Under this line are the records; write out word for word the part that begins at the line containing "The second round" and ends at the line containing "His59 to Met, overlaid", and no more.

- Items listed in a dataset -
--*--
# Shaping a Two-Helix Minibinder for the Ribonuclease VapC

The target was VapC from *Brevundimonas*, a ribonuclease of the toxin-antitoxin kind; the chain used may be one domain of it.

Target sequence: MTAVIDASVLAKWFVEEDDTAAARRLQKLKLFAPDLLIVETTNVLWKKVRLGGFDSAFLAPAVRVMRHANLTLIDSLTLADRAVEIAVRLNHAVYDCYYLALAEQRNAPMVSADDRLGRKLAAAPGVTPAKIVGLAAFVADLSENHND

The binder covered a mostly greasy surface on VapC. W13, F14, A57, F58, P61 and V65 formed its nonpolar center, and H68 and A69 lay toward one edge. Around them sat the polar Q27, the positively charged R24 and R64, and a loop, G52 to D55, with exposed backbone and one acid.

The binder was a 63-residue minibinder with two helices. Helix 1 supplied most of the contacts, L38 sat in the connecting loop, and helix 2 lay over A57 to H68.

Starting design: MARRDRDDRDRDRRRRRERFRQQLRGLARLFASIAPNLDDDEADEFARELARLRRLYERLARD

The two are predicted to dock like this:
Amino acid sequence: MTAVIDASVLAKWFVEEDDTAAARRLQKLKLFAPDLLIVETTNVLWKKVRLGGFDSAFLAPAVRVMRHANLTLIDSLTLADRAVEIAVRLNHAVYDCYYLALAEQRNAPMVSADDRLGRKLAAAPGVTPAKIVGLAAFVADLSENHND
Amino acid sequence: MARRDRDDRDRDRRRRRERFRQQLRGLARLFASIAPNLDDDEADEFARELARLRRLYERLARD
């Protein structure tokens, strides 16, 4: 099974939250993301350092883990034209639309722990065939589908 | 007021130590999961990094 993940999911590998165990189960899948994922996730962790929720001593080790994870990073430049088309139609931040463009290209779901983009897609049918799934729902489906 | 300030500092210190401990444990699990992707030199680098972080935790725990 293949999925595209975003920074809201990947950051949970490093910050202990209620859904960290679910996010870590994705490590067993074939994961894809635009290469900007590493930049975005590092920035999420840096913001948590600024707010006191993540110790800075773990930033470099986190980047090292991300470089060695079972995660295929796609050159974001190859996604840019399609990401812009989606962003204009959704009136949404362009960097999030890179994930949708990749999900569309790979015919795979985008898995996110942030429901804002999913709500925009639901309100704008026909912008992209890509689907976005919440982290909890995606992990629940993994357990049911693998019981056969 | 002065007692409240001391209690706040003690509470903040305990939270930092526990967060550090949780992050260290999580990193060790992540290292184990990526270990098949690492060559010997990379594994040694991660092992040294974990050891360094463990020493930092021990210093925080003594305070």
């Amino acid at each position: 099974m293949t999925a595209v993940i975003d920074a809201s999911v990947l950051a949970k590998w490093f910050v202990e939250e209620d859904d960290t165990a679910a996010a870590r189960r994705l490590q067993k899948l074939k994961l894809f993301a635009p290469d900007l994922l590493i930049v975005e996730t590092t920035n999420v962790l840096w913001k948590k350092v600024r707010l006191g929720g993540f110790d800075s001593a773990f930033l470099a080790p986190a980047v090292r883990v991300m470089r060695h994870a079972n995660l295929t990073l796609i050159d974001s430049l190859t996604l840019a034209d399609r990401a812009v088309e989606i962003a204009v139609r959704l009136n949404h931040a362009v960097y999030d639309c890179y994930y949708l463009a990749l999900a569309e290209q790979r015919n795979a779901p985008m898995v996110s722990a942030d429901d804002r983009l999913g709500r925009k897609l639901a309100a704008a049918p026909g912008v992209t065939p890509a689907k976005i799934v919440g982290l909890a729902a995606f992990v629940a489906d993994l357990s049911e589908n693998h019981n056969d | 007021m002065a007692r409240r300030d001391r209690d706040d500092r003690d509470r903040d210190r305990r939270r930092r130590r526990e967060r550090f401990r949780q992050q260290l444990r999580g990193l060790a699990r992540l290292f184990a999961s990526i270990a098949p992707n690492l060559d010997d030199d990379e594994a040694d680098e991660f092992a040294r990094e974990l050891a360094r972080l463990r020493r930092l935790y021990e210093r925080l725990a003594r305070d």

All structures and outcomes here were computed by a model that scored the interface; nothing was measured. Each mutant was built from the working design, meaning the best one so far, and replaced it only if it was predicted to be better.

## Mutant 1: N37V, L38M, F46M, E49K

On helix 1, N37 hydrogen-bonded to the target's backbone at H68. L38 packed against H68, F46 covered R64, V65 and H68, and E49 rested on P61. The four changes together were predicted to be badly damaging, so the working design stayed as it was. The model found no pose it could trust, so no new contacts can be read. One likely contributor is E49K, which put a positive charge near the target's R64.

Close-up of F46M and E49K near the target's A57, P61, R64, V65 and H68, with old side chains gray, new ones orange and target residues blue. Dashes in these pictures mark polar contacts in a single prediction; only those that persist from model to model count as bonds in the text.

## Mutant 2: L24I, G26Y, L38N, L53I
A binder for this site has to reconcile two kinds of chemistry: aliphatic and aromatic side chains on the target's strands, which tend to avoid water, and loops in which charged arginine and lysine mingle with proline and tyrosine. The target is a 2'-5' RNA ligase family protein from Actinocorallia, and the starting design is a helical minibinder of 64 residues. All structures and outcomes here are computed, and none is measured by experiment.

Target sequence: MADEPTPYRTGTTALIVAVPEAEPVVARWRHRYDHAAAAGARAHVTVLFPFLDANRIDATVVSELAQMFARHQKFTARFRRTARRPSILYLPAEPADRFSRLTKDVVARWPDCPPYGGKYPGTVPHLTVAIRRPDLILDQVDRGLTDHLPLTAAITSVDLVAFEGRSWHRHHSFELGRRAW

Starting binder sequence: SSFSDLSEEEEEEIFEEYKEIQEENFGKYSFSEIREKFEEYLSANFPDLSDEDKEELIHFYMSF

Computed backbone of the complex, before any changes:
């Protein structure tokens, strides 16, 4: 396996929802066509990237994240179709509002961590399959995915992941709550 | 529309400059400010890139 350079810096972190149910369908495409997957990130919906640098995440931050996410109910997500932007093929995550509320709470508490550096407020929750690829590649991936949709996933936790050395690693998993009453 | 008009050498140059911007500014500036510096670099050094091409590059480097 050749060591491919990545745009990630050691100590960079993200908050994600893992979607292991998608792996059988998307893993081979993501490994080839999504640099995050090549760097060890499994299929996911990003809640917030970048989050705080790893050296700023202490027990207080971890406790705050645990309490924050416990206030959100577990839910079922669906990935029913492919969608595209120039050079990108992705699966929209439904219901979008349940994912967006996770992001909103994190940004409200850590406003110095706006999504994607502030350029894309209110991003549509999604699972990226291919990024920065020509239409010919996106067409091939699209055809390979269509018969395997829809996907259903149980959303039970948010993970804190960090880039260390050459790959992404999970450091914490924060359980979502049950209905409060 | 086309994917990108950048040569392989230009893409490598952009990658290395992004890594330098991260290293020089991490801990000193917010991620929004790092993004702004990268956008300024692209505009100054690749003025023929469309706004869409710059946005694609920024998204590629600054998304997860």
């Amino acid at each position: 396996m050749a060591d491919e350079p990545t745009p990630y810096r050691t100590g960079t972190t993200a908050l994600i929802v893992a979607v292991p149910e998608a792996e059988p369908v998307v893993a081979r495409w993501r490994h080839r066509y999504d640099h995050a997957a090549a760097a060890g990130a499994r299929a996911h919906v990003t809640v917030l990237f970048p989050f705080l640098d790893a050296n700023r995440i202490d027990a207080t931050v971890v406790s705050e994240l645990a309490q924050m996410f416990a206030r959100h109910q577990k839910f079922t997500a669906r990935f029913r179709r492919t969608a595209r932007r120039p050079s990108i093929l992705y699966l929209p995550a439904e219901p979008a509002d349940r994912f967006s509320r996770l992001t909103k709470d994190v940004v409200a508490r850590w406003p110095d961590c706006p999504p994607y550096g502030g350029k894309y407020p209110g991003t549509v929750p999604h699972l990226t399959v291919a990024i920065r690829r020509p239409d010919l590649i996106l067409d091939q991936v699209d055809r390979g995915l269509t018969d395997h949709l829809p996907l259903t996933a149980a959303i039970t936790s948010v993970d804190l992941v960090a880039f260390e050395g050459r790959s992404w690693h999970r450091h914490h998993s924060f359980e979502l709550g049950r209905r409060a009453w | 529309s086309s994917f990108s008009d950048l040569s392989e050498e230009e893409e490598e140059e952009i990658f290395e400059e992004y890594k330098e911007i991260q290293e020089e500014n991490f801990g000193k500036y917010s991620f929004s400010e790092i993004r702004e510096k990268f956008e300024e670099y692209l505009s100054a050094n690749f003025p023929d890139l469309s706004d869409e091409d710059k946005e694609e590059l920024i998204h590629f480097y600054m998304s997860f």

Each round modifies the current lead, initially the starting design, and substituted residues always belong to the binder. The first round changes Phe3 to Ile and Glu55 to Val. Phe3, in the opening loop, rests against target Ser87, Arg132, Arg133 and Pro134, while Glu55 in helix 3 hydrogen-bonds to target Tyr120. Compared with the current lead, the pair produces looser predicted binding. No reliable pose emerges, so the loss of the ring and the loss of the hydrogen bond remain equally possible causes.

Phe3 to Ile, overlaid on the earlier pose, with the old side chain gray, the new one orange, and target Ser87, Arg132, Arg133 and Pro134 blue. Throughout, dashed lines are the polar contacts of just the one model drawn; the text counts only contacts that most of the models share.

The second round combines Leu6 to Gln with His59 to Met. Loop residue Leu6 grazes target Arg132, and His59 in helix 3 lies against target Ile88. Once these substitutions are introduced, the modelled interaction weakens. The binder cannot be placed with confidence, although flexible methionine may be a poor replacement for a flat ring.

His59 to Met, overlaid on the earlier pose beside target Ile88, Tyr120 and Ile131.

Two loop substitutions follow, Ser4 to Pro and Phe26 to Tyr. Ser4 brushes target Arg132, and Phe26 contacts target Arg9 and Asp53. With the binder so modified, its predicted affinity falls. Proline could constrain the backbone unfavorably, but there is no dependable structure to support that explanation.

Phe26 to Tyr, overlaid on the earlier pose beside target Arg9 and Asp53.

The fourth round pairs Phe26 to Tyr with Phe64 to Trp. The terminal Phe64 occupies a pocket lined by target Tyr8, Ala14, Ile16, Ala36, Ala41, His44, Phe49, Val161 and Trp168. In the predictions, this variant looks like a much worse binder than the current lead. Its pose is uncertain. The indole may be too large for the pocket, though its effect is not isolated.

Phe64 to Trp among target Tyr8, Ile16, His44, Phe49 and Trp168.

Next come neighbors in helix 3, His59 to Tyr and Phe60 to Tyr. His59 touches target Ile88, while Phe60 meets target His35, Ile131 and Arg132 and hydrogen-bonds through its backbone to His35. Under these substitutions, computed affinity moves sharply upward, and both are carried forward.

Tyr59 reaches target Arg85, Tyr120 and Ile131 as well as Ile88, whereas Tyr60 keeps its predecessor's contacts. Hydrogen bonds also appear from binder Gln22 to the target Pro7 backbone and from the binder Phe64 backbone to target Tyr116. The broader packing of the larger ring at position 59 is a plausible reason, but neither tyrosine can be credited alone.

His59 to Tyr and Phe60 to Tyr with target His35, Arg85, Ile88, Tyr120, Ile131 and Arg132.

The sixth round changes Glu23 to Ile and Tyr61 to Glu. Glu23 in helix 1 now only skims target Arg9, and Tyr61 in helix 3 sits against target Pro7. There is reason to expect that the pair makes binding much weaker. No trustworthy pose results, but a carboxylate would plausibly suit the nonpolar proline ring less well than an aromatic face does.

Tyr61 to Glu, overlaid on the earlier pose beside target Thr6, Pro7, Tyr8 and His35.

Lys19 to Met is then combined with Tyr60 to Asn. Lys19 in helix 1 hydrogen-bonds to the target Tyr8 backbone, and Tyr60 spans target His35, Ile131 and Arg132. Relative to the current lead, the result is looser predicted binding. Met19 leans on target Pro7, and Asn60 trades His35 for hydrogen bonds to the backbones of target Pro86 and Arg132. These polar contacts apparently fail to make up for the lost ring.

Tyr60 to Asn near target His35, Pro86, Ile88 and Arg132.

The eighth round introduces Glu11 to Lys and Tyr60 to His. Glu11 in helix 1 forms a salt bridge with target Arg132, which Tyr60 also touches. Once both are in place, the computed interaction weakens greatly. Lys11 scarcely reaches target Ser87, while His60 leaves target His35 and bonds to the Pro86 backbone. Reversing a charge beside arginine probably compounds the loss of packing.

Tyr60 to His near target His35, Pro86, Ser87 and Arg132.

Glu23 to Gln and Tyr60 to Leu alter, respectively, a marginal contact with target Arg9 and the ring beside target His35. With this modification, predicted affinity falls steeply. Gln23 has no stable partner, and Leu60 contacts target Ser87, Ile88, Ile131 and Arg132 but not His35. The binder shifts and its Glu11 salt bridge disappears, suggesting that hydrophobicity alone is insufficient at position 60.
--*--
- Output -
The second round combines Leu6 to Gln with His59 to Met. Loop residue Leu6 grazes target Arg132, and His59 in helix 3 lies against target Ile88. Once these substitutions are introduced, the modelled interaction weakens. The binder cannot be placed with confidence, although flexible methionine may be a poor replacement for a flat ring.

His59 to Met, overlaid on the earlier pose beside target Ile88, Tyr120 and Ile131.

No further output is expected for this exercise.